For Families and Carers : Employment and Support Allowance

Employment and Support Allowance (ESA) is the benefit you claim if you can’t work because you’re sick or disabled, and you are aged between 16 and 64.

People with Down’s syndrome get ESA.  The earliest you can claim ESA is at 16.

Is it right for a young person with Down’s syndrome to claim ESA at 16?


If your child claims benefits in their own right at 16, you lose Child Benefit and Child Tax Credit for them.  This is because they no longer count as your dependent, or a member of your household for benefit purposes.  In most cases, Employment and Support Allowance will be more than Child Benefit and Child Tax Credit.

However, if your whole family is on means-tested benefits CHECK BEFORE YOUR CHILD CLAIMS ESA.  Means-tested benefits include Income Support, income-based Jobseeker’s Allowance, income-related ESA, Housing Benefit, Council Tax Support, Pension Credit and Working Tax Credit.
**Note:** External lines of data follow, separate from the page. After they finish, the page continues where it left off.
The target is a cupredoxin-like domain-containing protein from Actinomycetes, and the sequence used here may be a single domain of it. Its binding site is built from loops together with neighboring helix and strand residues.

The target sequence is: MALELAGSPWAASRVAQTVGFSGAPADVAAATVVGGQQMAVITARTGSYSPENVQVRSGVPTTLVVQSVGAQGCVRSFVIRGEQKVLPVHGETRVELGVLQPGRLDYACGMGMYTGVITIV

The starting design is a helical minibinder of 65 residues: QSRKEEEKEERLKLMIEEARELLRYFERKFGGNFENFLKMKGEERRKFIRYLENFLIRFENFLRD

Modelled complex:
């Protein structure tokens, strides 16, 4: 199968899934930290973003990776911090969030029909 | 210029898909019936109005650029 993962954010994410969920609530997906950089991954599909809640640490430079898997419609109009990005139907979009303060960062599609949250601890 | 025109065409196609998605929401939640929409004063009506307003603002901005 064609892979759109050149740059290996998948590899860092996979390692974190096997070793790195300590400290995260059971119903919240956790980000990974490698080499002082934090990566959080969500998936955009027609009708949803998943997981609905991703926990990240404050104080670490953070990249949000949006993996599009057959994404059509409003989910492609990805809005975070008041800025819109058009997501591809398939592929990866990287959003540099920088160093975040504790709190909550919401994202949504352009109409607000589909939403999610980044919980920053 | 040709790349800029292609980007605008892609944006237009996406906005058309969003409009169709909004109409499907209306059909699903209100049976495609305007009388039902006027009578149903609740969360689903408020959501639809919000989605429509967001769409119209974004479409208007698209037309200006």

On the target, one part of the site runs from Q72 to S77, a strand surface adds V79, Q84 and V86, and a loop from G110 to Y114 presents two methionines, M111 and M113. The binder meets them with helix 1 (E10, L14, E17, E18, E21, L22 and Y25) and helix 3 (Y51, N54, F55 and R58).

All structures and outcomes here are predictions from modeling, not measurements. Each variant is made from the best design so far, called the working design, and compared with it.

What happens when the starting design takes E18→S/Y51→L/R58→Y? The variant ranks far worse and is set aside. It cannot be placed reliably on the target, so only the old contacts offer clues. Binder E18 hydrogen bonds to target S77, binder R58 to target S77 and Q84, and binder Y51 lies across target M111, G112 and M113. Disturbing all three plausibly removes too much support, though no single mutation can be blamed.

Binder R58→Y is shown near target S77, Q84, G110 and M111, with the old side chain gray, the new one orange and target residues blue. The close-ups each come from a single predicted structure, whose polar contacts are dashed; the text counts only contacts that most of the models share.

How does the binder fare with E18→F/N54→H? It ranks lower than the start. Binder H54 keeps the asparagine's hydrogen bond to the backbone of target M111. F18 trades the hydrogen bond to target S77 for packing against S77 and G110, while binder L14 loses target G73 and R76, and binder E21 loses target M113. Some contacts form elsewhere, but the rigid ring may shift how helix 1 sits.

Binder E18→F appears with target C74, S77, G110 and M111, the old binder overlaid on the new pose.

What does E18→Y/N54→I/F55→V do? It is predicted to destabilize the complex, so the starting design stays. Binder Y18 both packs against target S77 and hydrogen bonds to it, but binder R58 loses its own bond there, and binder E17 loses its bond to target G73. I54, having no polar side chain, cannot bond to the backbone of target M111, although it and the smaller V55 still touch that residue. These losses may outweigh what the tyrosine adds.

You may lose out overall if you claim ESA for your child in this situation.  Claiming separately for your son or daughter may mean that the family’s income as a whole is reduced.  CHECK before claiming ESA, if you receive means-tested benefits.

As you all know, the benefits system is complicated, and the most basic advice is always – if in doubt, CHECK YOUR OWN SITUATION.
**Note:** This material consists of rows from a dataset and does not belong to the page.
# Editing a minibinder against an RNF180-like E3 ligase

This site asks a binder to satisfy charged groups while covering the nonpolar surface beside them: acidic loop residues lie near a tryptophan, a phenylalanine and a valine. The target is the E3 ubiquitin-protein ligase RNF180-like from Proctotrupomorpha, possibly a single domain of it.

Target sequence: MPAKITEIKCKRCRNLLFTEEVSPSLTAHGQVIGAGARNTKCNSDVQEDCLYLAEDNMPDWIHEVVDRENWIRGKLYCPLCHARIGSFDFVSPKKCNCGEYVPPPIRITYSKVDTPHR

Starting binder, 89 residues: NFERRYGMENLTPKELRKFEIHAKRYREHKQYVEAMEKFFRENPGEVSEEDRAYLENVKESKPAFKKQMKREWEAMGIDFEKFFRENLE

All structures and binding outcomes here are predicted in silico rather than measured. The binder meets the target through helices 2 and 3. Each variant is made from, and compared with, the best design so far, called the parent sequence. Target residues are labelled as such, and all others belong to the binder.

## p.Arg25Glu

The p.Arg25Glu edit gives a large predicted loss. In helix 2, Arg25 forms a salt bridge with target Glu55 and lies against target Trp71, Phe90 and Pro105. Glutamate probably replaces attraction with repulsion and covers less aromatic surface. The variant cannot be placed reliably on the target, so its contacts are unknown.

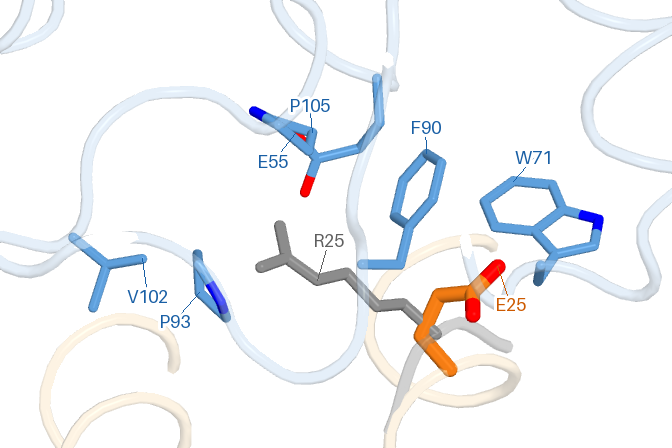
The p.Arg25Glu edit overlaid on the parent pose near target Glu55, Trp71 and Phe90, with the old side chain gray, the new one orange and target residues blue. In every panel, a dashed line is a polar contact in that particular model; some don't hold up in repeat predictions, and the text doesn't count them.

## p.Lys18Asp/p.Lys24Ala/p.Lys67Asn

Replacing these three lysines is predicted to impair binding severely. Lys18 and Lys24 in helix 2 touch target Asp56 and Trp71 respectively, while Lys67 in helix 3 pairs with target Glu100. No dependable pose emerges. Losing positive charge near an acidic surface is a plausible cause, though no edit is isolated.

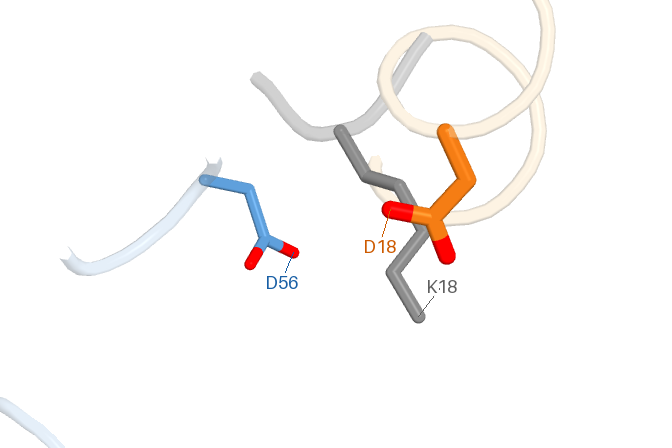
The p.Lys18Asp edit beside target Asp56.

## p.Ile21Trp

ESA while at school / college


People often think that a young person with Down’s syndrome cannot claim ESA if they are still at school or college.  They can.
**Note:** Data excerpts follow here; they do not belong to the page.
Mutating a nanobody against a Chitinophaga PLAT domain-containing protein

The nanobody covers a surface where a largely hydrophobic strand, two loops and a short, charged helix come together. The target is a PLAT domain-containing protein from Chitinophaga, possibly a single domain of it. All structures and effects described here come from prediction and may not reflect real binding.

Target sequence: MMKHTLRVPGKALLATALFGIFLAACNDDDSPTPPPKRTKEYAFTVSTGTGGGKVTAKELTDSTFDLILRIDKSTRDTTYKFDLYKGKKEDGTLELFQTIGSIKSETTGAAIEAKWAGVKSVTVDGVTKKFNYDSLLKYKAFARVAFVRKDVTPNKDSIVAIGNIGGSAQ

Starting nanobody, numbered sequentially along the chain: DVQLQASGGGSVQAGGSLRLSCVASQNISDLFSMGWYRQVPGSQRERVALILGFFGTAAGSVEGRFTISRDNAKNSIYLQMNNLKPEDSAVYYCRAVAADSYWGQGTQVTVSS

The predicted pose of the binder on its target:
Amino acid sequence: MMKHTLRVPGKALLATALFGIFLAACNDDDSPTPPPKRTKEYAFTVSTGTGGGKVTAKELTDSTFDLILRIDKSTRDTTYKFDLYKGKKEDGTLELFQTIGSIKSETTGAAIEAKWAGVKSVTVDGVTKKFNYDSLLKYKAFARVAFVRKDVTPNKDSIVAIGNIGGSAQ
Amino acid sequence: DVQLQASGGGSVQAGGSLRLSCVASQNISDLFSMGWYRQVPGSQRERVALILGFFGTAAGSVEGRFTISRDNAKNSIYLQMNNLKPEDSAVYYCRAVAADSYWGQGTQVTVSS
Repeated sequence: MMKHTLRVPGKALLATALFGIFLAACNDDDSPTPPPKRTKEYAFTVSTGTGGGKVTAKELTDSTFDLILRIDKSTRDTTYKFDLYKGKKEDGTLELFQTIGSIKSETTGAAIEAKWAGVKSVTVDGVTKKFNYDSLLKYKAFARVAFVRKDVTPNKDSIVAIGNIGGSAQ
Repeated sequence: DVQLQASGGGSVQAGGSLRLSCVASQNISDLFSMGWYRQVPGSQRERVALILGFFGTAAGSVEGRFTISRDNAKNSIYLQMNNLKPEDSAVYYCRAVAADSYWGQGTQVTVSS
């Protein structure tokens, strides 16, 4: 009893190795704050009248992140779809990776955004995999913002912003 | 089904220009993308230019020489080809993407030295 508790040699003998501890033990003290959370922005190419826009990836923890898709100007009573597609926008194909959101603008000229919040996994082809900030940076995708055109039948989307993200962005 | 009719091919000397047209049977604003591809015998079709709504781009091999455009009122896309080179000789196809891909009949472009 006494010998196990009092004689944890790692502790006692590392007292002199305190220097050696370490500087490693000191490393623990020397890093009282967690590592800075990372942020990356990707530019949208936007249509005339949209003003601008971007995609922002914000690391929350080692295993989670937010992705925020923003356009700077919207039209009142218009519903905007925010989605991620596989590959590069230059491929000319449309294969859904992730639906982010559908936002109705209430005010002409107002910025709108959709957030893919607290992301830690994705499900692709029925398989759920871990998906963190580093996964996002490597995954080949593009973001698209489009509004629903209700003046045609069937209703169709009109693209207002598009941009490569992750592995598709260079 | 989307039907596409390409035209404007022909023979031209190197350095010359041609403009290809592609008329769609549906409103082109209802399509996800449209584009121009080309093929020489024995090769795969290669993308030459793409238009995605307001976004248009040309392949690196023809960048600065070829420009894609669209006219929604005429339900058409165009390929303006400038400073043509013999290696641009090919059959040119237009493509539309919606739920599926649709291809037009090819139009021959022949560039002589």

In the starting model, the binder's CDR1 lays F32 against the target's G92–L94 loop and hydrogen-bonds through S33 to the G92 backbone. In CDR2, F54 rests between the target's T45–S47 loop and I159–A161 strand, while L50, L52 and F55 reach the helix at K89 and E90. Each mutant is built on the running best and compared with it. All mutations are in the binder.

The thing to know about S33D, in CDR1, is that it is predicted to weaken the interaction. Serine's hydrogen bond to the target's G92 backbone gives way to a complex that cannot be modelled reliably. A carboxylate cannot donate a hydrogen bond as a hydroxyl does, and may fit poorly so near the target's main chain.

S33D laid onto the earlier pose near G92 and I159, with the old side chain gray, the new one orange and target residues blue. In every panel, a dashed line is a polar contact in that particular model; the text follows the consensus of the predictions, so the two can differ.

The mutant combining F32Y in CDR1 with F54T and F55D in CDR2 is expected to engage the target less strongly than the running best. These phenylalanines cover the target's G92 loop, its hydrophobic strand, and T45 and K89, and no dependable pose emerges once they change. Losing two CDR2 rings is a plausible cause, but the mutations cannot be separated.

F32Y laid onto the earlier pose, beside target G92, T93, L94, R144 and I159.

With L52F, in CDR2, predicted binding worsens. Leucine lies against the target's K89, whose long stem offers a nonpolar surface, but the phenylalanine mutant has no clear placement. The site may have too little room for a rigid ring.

Look at our ESA guide for an explanation of what “full time education” means and why a young person with Down’s syndrome can claim, even if they are still in education.

Does claiming ESA mean my child won’t ever work?


Claiming ESA does not mean that your child can’t work or will never work.  You can work while on ESA, but you have to tell the DWP beforehand, and the hours you can work and how much you can earn are limited.  See our information on ESA and work.

Claiming ESA now does not stop your child coming off benefits and working in the future.

ESA or Jobseeker’s Allowance (JSA)?


Some people, including many young people with Down’s syndrome, could claim either Employment and Support Allowance or Jobseeker’s Allowance.

Young people with Down’s syndrome should claim Employment and Support Allowance rather than JSA at the age of 16. Once they have been assessed, they will get more money on ESA. They will also get more appropriate help in looking for work, if that’s what they chose to do.